WORK ORDER: Compute how many lines in the records below contain the string "minibinder" and give that number without other output.

RECORDED INFORMATION:
-- -- --

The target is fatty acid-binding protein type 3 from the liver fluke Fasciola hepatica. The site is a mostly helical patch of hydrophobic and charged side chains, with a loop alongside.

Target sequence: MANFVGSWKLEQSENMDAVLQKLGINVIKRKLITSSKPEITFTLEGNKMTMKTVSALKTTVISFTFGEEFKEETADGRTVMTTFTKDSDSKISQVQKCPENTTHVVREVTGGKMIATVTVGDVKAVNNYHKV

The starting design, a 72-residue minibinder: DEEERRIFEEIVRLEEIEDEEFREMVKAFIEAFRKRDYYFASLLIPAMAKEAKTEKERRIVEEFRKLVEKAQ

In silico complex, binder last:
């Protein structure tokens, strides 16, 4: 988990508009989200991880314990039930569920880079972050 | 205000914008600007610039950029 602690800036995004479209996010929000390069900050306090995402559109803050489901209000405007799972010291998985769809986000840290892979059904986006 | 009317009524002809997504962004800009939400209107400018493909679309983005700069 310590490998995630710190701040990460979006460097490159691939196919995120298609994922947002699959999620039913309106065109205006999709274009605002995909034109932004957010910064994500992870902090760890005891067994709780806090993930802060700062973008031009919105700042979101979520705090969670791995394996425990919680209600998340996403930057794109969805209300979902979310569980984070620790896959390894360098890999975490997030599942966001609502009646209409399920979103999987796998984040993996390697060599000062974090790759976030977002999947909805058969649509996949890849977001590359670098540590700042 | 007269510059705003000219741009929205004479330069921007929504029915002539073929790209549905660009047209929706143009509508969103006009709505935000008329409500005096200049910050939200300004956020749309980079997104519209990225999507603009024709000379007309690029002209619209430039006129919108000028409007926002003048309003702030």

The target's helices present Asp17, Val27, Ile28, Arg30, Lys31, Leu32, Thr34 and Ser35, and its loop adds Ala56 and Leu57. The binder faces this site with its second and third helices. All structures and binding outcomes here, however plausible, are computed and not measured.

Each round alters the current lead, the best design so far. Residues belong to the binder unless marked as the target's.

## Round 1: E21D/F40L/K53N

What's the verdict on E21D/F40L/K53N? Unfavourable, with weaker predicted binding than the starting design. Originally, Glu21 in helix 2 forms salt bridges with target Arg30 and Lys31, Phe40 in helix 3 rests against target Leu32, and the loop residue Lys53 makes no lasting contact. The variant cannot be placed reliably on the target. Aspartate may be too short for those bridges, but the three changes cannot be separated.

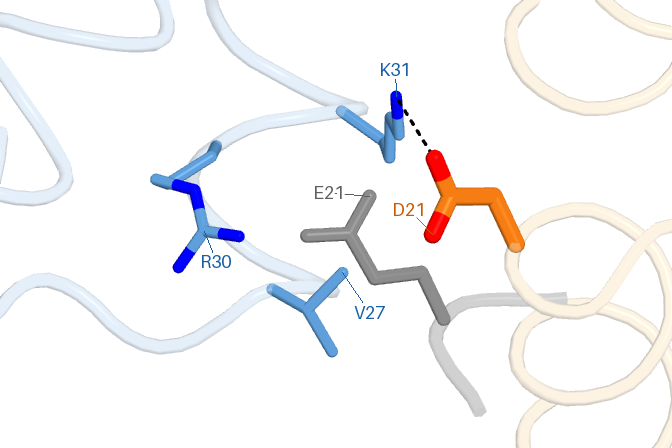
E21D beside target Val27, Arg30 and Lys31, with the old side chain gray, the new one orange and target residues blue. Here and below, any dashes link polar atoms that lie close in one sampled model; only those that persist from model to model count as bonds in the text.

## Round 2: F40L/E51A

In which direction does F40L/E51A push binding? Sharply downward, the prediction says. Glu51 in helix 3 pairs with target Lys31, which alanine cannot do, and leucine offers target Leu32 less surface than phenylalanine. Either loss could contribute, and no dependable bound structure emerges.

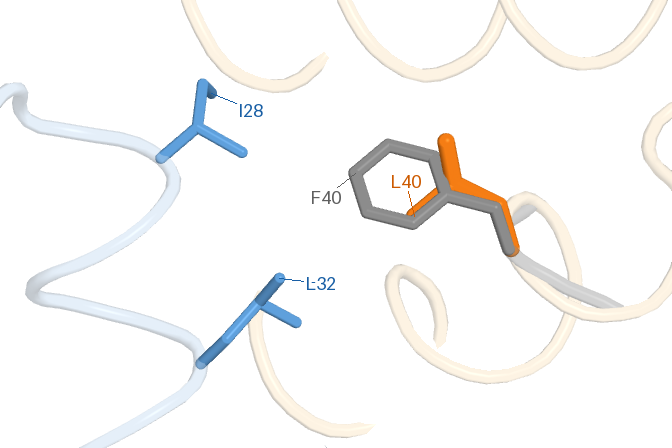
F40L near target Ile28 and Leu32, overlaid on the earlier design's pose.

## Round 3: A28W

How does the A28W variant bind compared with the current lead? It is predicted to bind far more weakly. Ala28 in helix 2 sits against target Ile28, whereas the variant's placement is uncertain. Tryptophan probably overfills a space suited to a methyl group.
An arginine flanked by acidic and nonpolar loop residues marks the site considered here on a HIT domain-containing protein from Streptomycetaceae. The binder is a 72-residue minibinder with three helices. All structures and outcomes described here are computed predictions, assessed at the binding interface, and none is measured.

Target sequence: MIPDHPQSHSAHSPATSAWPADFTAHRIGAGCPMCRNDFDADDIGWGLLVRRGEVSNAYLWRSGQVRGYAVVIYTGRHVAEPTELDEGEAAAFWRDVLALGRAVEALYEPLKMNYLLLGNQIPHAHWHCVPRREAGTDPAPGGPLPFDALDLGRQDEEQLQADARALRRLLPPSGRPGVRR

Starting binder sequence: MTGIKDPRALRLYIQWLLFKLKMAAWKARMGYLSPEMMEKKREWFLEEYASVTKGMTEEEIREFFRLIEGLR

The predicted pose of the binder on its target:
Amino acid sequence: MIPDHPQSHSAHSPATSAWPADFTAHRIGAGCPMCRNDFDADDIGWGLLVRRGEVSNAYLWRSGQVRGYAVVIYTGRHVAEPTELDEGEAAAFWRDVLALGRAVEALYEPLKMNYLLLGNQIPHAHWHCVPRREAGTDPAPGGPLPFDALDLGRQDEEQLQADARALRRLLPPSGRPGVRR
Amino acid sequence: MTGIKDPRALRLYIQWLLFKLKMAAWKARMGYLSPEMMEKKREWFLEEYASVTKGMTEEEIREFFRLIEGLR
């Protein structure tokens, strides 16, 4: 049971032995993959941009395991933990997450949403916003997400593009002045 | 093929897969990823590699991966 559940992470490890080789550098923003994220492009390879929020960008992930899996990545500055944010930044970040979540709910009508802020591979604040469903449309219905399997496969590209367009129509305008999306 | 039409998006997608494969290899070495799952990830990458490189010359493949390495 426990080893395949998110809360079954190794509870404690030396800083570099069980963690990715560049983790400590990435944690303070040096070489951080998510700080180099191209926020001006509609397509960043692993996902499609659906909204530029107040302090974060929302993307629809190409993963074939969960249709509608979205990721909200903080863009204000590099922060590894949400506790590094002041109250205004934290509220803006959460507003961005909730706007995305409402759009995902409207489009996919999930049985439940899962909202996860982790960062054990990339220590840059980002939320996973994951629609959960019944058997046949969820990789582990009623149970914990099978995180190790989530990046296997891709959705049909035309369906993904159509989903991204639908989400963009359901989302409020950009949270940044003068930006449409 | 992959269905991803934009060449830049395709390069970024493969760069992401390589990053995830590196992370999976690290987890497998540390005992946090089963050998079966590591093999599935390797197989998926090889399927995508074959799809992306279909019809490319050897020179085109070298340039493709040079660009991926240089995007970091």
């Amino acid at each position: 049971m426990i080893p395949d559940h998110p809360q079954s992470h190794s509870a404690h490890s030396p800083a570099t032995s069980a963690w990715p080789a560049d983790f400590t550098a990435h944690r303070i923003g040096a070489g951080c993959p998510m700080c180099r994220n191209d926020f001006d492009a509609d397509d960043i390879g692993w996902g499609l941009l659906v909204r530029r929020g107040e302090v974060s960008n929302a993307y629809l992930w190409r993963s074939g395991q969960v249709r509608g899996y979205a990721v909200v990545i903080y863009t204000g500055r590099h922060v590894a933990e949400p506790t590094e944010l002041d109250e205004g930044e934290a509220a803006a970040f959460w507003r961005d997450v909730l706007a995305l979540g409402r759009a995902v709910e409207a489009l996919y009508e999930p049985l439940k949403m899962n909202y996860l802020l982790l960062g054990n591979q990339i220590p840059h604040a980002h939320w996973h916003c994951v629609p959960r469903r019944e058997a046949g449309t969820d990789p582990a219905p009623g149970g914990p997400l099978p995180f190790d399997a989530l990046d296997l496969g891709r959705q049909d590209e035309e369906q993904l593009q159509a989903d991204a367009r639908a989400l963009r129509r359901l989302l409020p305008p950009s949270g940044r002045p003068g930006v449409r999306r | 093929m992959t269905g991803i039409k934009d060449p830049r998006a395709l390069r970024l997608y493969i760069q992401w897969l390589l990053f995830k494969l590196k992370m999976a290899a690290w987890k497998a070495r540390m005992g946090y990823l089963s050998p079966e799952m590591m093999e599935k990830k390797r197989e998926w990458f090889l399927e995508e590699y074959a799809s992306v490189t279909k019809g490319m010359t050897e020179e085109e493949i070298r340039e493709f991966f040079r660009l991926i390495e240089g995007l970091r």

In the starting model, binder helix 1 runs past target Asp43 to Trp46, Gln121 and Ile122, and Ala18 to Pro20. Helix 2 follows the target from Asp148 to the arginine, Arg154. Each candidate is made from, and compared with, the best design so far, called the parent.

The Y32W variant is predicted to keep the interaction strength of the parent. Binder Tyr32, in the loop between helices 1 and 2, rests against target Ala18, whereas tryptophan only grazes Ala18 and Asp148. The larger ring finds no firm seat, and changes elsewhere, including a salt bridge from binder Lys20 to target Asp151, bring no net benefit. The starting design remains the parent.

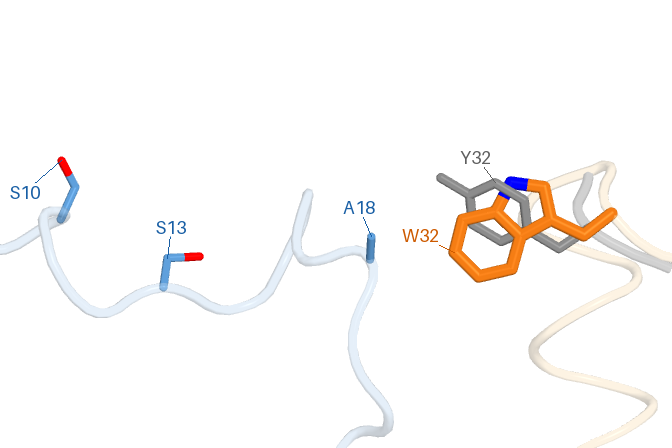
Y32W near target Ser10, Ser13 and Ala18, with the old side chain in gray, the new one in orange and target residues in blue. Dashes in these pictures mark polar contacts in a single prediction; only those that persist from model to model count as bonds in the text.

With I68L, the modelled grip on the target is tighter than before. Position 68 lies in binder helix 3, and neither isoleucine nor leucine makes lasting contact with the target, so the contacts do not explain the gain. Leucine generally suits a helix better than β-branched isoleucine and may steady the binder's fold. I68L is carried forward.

-- -- --

ANSWER BELOW: 2